Von der Saison 2016/17 an spielte Reisig sechs Jahre in der Oberliga Baden-Württemberg. Über den 1. CfR Pforzheim, bei dem er sich für die Rückennummer 71 entschied und diese auch in Hoffenheim trägt („Ich wollte keine gewöhnliche, sondern eine besondere Nummer, am Ende ist es die 71 geworden“), ging es weiter zum SSV Reutlingen und zu den Stuttgarter Kickers, mit denen er den Aufstieg in die Regionalliga Südwest knapp verpasste. Selbst gelang ihm der Sprung nach oben durch den Wechsel zum SGV Freiberg zur Saison 2022/23, zu dessen Etablierung in der vierthöchsten Spielklasse er beitrug, ehe das Angebot aus Hoffenheim eintrudelte.
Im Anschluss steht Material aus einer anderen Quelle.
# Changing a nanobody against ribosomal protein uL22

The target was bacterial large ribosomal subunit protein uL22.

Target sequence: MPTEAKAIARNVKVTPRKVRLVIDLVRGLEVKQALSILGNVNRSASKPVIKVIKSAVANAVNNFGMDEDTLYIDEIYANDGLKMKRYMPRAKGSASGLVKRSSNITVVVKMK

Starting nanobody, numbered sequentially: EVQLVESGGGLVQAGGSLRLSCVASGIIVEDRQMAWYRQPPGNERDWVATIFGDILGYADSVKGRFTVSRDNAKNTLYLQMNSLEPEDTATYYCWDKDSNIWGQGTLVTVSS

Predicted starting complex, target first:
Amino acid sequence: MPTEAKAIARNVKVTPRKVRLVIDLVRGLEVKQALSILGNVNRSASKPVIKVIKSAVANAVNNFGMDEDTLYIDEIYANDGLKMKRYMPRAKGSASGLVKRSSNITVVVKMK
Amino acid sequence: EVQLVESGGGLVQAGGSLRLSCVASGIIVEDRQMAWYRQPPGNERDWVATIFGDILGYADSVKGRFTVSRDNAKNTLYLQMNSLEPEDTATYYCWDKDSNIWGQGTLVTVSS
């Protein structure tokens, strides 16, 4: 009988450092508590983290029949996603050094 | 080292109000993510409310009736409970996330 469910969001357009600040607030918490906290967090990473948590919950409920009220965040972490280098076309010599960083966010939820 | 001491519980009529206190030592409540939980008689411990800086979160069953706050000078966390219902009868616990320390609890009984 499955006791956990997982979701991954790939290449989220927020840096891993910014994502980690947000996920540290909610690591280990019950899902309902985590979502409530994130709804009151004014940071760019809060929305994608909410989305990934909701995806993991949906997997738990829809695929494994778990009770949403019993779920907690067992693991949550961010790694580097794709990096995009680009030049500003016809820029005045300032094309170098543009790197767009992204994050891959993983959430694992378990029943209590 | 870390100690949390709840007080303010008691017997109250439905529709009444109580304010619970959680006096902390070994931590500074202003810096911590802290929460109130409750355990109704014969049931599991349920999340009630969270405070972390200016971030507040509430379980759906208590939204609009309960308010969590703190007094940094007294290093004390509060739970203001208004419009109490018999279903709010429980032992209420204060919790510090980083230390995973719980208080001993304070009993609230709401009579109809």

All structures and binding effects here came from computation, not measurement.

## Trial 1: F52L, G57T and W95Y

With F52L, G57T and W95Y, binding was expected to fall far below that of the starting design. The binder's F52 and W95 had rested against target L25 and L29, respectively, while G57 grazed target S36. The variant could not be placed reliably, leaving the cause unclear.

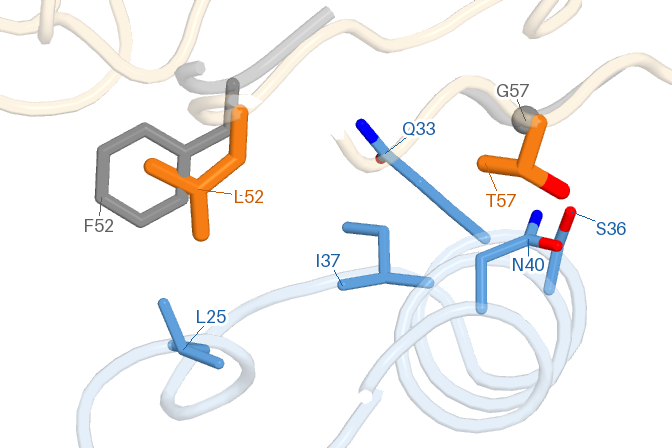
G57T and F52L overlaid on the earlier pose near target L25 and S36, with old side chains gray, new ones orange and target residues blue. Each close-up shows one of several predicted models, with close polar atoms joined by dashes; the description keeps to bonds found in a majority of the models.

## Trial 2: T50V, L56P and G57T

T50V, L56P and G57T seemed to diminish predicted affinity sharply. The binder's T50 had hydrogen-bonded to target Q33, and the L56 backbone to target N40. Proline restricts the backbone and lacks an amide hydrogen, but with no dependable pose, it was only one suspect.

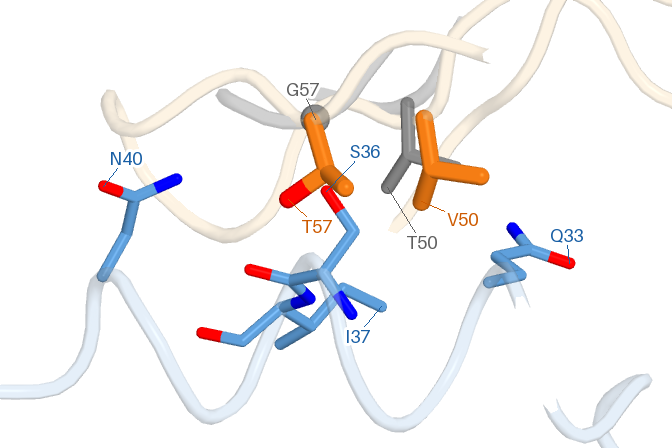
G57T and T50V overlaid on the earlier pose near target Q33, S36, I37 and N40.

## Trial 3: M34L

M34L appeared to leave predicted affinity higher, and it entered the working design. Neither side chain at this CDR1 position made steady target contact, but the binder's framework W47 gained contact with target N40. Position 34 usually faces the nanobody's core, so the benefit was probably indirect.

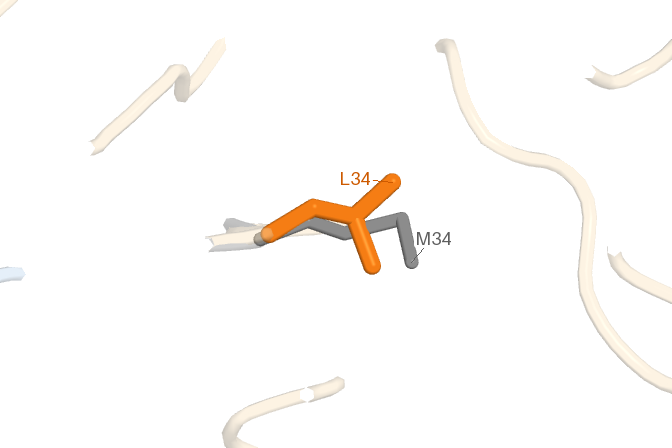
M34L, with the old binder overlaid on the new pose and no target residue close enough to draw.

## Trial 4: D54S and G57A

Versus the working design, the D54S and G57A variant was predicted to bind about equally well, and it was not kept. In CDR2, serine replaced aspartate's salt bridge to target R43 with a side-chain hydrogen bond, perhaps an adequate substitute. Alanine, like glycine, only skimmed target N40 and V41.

Parallel zu seinem Leben als semiprofessioneller Fußballer hielt er sich lange Zeit mit Nebenjobs über Wasser. „Ich habe immer im Schichtdienst gearbeitet und mir stets die frühsten Schichten gesichert. Ich wollte meinen Tagen eine Struktur geben und nicht bis zum Mittag im Bett liegen oder rumlungern. Ich habe im Fitnessstudio oder in einer Druckerei gearbeitet, bin oft um 5 Uhr aufgestanden. Wenn man sich erst einmal umgestellt hat, geht das. Ich weiß es aber daher umso mehr zu schätzen, welche Möglichkeiten wir in Hoffenheim haben.“

Bald ist das Familienglück perfekt

Den Auftrag, den jungen „Hoffe zwo“-Spielern auf dem Platz ein Vorbild zu sein, definiert er für sich folgendermaßen: „Ich bin kein Typ, der den Kollegen permanent sagt, was sie besser zu machen haben. Ich kann schließlich selbst noch viel lernen. Ich will aber mit meiner Art zu spielen zeigen, was es bedeutet, sich im Erwachsenenfußball zu behaupten. Denn das musste ich in den vergangenen Jahren oft, und das schwingt dann mit, wenn ich mich körperbetont in die Zweikämpfe werfe.“

Auf dem Platz darf es also auch mal rauer zur Sache gehen. Daneben schätzt Reisig, der mit seiner Freundin Sara und den beiden Hunden Cali und Peppy nach Sinsheim-Reihen gezogen ist, die Ruhe fernab der Metropolen. Das Paar erwartet im Februar erstmals Nachwuchs. Die Vorfreude beim werdenden Vater ist groß: „Im Privatleben steht die Geburt des ersten Kindes jetzt an erster Stelle.“

Der Traum von der Rückkehr in die Dritte Liga darf parallel dazu weiter geträumt werden.